All of these everyday happenings and plans suddenly became very unimportant, as the following week's newspaper started headlining the flood news, predicting a crest of 60 feet First hand accounts describe the havoc more distinctly than we could imagine it today, 60 years later. Dave Roberts, then editor of The Clermont Sun, had spent part of his childhood in New Richmond and had retained a special nostalgia, for his river town heritage hence the newspaper coverage was very thorough and as accurate as possible for the times.

The county newspapers continued through February with headlined stories of the devastation. The clean up and rehabilitation programs, while tediously slow without today's modem heavy equipment, were nevertheless fairly efficient, considering the gridlock caused by houses and barns from upstream sitting in the middle of streets or wedged between trees, or totally in a pile of rubble.
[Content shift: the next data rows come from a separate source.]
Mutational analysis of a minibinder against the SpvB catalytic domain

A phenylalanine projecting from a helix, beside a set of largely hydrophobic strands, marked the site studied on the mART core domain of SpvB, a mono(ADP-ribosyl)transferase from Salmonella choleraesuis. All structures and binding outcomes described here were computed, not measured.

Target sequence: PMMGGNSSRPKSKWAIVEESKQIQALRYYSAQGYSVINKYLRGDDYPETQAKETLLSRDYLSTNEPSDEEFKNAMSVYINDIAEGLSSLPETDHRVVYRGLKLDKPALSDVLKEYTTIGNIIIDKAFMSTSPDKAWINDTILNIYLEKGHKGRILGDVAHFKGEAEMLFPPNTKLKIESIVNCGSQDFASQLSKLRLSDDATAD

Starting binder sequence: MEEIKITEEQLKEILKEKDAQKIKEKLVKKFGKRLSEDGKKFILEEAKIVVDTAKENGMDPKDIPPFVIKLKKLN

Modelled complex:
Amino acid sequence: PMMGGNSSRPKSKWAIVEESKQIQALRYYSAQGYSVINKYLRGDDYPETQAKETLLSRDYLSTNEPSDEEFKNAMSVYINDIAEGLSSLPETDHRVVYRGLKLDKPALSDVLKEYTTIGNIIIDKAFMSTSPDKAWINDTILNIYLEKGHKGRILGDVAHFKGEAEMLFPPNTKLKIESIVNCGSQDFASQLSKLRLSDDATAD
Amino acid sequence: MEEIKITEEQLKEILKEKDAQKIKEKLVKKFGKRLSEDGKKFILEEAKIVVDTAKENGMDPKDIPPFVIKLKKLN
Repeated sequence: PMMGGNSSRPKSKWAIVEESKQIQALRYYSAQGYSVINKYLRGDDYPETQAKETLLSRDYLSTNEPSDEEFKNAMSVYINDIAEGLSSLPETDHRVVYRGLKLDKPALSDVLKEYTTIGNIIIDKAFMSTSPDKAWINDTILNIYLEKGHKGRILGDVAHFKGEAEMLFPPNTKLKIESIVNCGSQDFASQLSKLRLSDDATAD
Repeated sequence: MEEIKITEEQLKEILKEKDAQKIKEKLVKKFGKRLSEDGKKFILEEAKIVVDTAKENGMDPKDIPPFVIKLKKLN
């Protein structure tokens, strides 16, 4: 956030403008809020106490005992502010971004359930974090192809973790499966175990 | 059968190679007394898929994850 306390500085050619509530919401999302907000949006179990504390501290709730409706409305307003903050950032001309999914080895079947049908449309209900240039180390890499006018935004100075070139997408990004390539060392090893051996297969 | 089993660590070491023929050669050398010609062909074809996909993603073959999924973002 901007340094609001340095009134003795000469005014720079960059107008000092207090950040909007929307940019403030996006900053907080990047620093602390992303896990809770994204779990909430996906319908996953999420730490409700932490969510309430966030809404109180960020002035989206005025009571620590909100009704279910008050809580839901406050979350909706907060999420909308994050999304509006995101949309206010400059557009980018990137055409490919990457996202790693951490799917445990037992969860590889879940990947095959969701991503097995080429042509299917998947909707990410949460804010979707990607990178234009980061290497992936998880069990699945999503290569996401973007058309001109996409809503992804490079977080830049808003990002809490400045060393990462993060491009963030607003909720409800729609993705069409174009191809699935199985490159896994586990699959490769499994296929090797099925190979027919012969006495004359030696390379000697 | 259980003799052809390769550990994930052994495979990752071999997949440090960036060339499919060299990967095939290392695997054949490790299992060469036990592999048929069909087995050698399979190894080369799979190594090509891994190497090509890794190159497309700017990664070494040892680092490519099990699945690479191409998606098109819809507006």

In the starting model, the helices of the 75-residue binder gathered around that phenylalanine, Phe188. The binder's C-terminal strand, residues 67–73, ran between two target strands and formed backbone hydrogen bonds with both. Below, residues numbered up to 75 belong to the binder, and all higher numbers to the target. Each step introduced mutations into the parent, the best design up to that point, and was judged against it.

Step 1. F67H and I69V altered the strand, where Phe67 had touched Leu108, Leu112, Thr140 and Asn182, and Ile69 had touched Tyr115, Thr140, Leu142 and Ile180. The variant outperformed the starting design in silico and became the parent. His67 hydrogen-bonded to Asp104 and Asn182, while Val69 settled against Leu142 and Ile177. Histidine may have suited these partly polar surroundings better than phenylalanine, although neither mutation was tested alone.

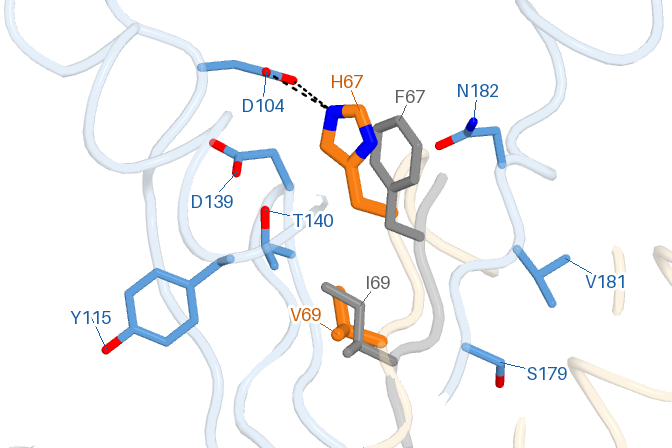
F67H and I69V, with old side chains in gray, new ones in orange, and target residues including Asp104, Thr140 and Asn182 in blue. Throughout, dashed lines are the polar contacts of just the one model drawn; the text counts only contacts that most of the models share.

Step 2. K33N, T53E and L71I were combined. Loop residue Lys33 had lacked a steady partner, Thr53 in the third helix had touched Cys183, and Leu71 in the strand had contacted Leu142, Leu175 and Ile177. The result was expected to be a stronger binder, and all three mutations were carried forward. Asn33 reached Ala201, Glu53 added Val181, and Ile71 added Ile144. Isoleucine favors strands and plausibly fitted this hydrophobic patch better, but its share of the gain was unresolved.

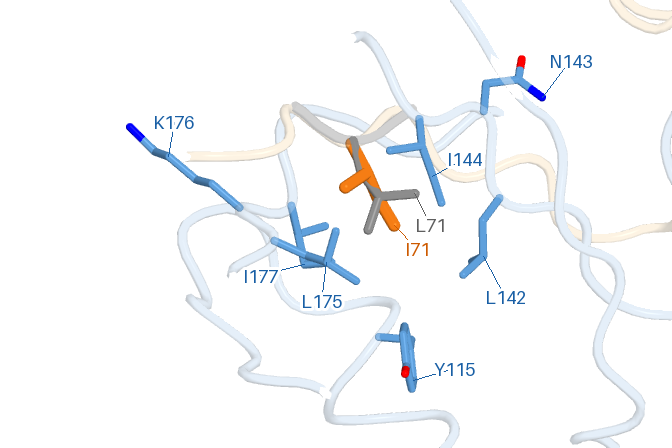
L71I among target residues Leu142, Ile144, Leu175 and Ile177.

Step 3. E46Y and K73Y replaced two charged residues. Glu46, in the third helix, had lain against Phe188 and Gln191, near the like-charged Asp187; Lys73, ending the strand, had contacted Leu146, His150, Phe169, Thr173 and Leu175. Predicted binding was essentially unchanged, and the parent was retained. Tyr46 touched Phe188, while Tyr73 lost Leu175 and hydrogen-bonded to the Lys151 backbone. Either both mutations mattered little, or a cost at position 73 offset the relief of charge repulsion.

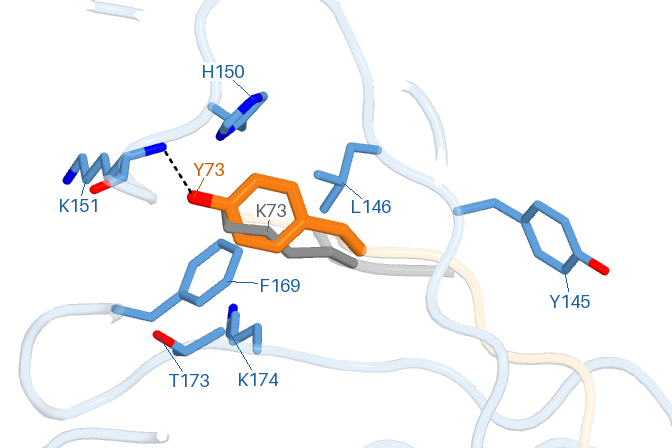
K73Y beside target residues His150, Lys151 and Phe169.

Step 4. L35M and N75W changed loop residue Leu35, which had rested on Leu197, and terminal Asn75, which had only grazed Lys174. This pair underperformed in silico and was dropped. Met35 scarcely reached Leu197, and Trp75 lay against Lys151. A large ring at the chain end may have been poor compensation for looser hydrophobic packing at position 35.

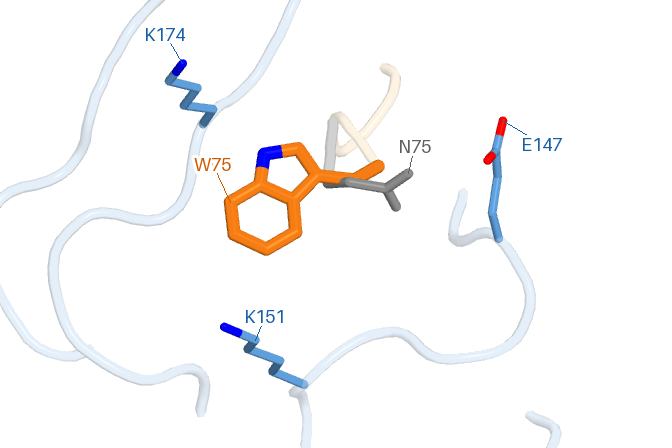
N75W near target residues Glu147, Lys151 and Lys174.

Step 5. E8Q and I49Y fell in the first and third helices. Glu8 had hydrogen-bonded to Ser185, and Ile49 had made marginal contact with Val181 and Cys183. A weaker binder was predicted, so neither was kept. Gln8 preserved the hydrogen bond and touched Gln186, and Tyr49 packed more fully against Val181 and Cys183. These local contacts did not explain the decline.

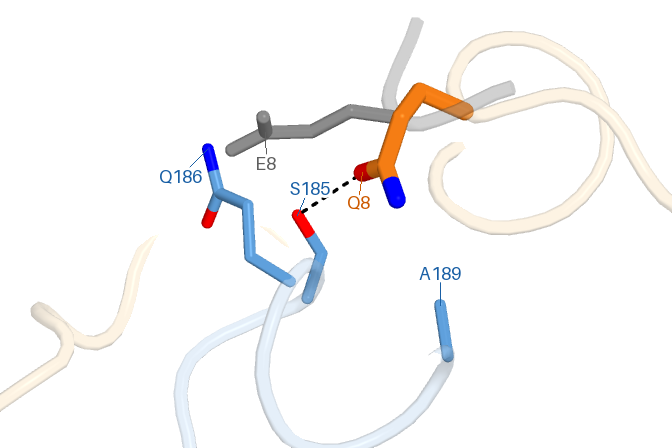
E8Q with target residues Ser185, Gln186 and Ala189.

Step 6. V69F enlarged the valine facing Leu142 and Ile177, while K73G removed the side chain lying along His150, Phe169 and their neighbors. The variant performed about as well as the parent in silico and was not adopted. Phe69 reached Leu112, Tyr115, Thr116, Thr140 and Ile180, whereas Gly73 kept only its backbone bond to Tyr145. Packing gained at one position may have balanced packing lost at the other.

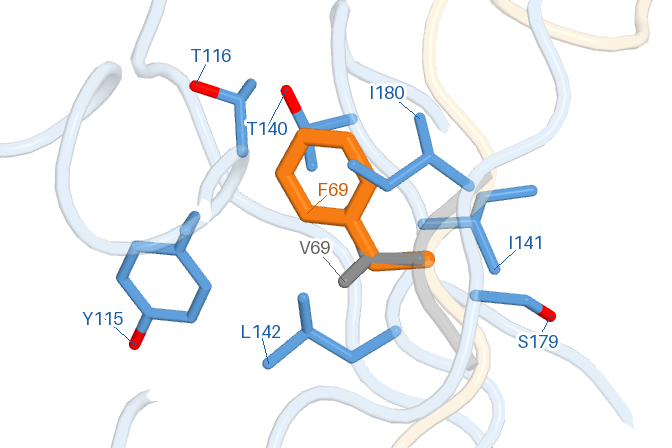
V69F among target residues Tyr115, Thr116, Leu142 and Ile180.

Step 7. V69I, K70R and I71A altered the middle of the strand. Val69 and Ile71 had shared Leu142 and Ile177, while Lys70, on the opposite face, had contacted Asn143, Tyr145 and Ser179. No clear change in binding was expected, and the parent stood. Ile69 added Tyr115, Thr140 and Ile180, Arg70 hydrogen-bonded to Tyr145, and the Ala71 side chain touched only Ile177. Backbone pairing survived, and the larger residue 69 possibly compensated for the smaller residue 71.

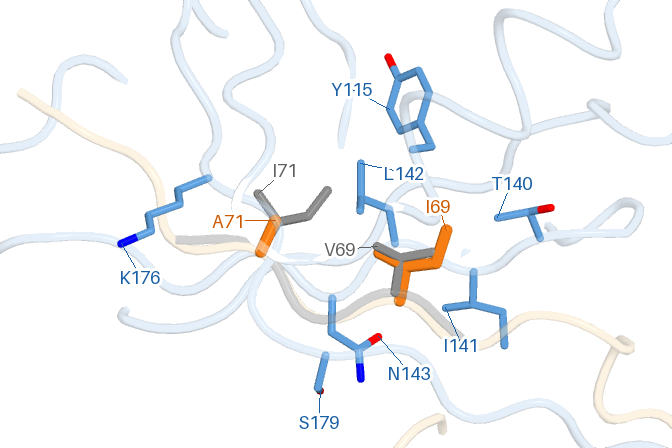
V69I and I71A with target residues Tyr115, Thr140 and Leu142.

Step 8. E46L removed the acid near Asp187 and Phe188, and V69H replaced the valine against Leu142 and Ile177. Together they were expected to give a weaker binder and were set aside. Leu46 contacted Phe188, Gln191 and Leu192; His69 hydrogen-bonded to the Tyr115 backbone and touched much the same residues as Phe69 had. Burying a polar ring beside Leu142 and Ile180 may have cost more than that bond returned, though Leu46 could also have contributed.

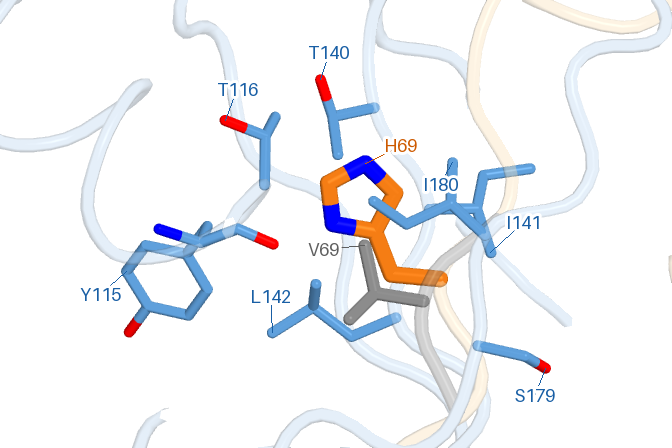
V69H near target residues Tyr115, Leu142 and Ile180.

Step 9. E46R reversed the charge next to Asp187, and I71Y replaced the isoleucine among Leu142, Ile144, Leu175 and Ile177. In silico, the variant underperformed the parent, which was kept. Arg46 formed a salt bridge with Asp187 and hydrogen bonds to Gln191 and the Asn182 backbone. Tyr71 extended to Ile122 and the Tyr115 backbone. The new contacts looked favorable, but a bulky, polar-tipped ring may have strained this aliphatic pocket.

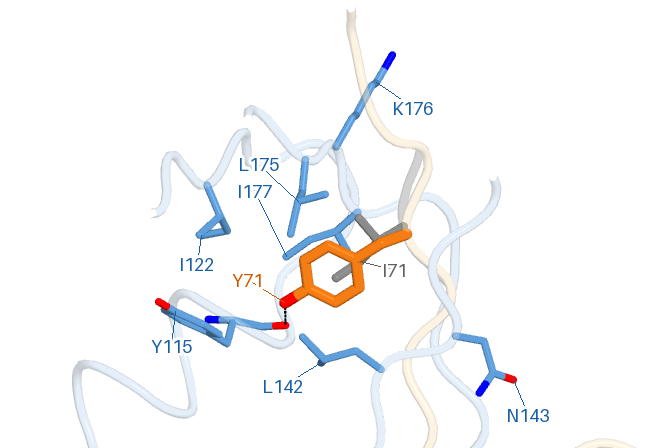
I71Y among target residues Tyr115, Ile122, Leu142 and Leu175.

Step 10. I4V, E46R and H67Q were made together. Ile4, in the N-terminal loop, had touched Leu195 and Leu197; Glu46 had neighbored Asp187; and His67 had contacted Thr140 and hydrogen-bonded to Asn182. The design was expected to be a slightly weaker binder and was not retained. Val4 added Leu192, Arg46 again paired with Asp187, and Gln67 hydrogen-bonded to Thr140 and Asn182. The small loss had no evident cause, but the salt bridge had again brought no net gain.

Property owners, may of whom had lost everything they owned, were required to cooperate with village, county, state, and federal agencies before they could begin to return to normalcy, this being the first flood where outside aid was available.

By mid-February, telephone service had been restored and 150 WPA workers were averaging cleaning 9 houses per day.

By late February The Clermont Sun was able to publish a survey of the number of homes moved from their foundations, wrecked beyond repair, and washed away completely. The survey told a grim story:

"A survey of Clermont County homes in the food area disclosed that... New Richmond suffers worst of all the towns along the river, with 205 houses off their foundations; 45 disappeared altogether. The village had a total of 415 homes."

And in the same newspaper, believe it or not, it told that the county auditor seemed to be worrying about the decline in the tax duplicate due to the losses! Poor fellow; no money to count! The survey numbers and values appear variously, even today, in books and articles. One wonders how a survey could have possibly been taken with any degree of accuracy considering the post-flood circumstances at that time.